Black and White Trypps Number Three, Ben Russell (2007)
À titre d'illustration, je vous renvoie à BLACK AND WHITE TRYPPS NUMBER THREE, un film 35 mm de 12 minutes d'un public filmé lors d'une représentation du groupe de musique noise Lightning Bolt, un film qui se rapproche d'abord de l'événement par son boucan, la sueur réfléchie et le passage du temps réel, mais qui, à la fin, n'est décidément pas l'événement dépeint. Il s'agit de Quelque Chose d'Autre, entièrement.
Récapitulons : Le Son avant l'image. Des éclairs de lumière. Un seul faisceau éclaire un homme masqué qui tape sur une ardoise. Une déclaration selon laquelle un film est en train d'être tourné, que « si vous ne voulez pas être dedans, vous devriez vous retourner ou vous abaisser ». Batterie et guitare basse. « C'est pour MTV-15. Je plaisante. » Le public (vous) regarde le public (eux) qui regarde le groupe. Corps et mouvements. Brièvement - un homme avec du sang sur le front. Un regard inquiet, sans rapport. Applaudissements.
À un moment donné après le dernier mot (« Applaudissements »), il y a un changement, une récession dans la position du spectateur (la vôtre, la leur) et une confusion naissante quant à l'endroit où se trouve le sujet et à l'expérience qu'il est en train de vivre[2]. Il s'agit d'un simple tour de passe-passe, d'un tour accompli par la manipulation et du temps et du ton et de l'attente. Ce qui commence comme un enregistrement se termine comme une sensation - le Cinéma devient votre personne physique, vos paumes en sueur et vos pupilles douloureusement dilatées. L'enregistrement a été doublé en expérience et le document a été nié, car ce film aspire à être bien plus que la somme de ses parties.
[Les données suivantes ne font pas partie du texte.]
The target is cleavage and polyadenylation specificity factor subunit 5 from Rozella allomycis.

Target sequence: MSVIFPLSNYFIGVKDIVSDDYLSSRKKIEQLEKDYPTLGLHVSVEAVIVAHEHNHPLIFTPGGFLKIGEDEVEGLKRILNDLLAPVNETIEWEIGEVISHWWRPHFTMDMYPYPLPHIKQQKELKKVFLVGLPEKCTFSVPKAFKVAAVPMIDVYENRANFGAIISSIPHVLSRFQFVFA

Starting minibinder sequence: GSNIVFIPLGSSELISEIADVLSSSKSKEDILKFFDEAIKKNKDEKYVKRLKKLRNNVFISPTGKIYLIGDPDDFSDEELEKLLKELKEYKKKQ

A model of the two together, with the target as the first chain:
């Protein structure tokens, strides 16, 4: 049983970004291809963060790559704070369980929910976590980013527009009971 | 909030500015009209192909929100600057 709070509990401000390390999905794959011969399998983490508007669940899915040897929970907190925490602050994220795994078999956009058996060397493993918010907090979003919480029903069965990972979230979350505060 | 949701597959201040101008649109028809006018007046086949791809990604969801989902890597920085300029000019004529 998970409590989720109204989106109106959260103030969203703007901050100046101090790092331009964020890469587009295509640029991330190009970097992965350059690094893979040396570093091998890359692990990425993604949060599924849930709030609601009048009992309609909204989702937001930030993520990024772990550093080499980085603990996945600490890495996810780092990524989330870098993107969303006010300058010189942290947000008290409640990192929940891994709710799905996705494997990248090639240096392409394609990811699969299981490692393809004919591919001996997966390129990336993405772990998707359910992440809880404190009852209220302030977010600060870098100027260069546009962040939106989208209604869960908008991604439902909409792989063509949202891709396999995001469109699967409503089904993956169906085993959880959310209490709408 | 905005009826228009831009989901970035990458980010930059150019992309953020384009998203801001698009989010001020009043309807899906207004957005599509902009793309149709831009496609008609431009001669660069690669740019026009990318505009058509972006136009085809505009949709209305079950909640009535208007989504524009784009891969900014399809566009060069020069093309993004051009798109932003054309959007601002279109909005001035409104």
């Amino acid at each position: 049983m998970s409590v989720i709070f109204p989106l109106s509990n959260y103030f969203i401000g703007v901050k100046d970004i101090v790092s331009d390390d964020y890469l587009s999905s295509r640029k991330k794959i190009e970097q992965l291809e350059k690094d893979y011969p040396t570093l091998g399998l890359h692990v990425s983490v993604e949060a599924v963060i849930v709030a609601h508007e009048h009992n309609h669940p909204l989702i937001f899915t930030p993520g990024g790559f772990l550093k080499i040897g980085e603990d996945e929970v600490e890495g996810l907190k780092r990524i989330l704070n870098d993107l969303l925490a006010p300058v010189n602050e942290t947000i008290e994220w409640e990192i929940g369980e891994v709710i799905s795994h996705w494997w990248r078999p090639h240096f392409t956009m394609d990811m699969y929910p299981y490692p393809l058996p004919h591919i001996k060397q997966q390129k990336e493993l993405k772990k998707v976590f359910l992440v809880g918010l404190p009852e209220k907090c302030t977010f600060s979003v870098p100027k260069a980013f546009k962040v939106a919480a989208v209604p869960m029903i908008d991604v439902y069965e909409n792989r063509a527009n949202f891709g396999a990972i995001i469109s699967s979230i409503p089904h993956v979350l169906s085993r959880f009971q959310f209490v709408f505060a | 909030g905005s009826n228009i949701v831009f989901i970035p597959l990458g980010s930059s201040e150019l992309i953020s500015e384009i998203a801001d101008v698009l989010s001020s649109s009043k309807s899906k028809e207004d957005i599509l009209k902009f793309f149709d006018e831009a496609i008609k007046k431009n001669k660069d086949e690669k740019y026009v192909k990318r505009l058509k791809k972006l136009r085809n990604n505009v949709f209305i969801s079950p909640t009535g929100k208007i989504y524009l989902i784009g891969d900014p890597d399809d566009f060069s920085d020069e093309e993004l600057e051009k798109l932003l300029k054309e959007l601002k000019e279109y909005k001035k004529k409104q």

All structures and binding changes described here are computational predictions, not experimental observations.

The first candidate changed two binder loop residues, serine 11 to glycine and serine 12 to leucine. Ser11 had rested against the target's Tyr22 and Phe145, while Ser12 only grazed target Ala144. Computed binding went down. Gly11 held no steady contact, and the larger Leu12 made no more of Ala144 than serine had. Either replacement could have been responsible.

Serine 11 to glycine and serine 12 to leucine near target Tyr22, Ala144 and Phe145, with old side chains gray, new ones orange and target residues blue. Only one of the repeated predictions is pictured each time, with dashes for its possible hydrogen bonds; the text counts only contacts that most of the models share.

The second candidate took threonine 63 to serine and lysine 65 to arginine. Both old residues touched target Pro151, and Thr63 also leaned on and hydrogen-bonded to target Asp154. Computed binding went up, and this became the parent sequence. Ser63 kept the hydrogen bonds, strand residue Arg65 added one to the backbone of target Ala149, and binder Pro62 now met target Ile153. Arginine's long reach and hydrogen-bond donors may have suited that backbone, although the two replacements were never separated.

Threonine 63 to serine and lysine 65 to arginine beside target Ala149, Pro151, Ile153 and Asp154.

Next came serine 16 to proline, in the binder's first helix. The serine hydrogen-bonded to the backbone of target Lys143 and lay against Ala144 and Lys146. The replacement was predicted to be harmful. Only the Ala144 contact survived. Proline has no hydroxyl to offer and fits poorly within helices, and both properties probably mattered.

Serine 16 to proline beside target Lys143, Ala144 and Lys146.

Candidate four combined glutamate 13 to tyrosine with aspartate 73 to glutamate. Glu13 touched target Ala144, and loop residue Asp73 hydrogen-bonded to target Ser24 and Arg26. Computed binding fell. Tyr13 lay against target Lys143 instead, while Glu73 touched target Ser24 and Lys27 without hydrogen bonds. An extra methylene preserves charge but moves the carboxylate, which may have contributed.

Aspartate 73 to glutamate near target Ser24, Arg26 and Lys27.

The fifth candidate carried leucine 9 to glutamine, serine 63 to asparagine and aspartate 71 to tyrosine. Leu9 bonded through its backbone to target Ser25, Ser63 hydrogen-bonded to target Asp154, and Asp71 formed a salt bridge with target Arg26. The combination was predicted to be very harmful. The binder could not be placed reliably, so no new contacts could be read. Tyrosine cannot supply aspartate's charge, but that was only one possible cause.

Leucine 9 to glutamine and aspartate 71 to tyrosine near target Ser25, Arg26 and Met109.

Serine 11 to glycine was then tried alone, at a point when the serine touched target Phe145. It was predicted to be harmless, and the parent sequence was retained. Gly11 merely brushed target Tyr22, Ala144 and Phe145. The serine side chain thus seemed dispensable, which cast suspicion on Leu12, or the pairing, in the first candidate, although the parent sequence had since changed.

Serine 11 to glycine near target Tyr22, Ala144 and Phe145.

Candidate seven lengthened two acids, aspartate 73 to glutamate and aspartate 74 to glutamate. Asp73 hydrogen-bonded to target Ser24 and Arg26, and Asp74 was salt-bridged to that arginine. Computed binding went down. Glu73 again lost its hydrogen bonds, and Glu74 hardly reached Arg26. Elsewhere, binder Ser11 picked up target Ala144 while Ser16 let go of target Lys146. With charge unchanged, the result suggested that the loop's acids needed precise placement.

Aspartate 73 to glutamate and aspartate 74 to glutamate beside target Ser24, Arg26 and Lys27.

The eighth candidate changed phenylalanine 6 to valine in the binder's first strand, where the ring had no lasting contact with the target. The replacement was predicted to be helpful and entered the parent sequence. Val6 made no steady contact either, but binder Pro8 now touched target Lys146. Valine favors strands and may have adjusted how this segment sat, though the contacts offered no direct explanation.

Il ne veut pas être seulement lumière, son et celluloïd, il veut devenir vous.
Comme le souligne Gunning, c'est la(le) sensation(nel) qui a jeté les spectateurs des vues Lumière hors de leurs sièges et dans les allées. Leur cri d'effroi était en fait un cri d'admiration et de perplexité, provoqué non pas par la méconnaissance du Cinéma En Tant Que Monde, mais plutôt par le choc du Cinéma En Tant Que Leur Monde.
Merci à Ben Russell pour son accord. Traduction par Nicolas Pech et Zoé Holt.
[1] A l’image de cette phrase, que j'ai entendue pour la première fois lors d'une conférence de l'artiste/théoricien Gregg Bordowitz.
[2] Bien entendu, cette récession dépend de l'échelle et de la qualité de l'image projetée, du volume et de l'emplacement du son amplifié. Dans ce cas, plus c'est grand = mieux c'est.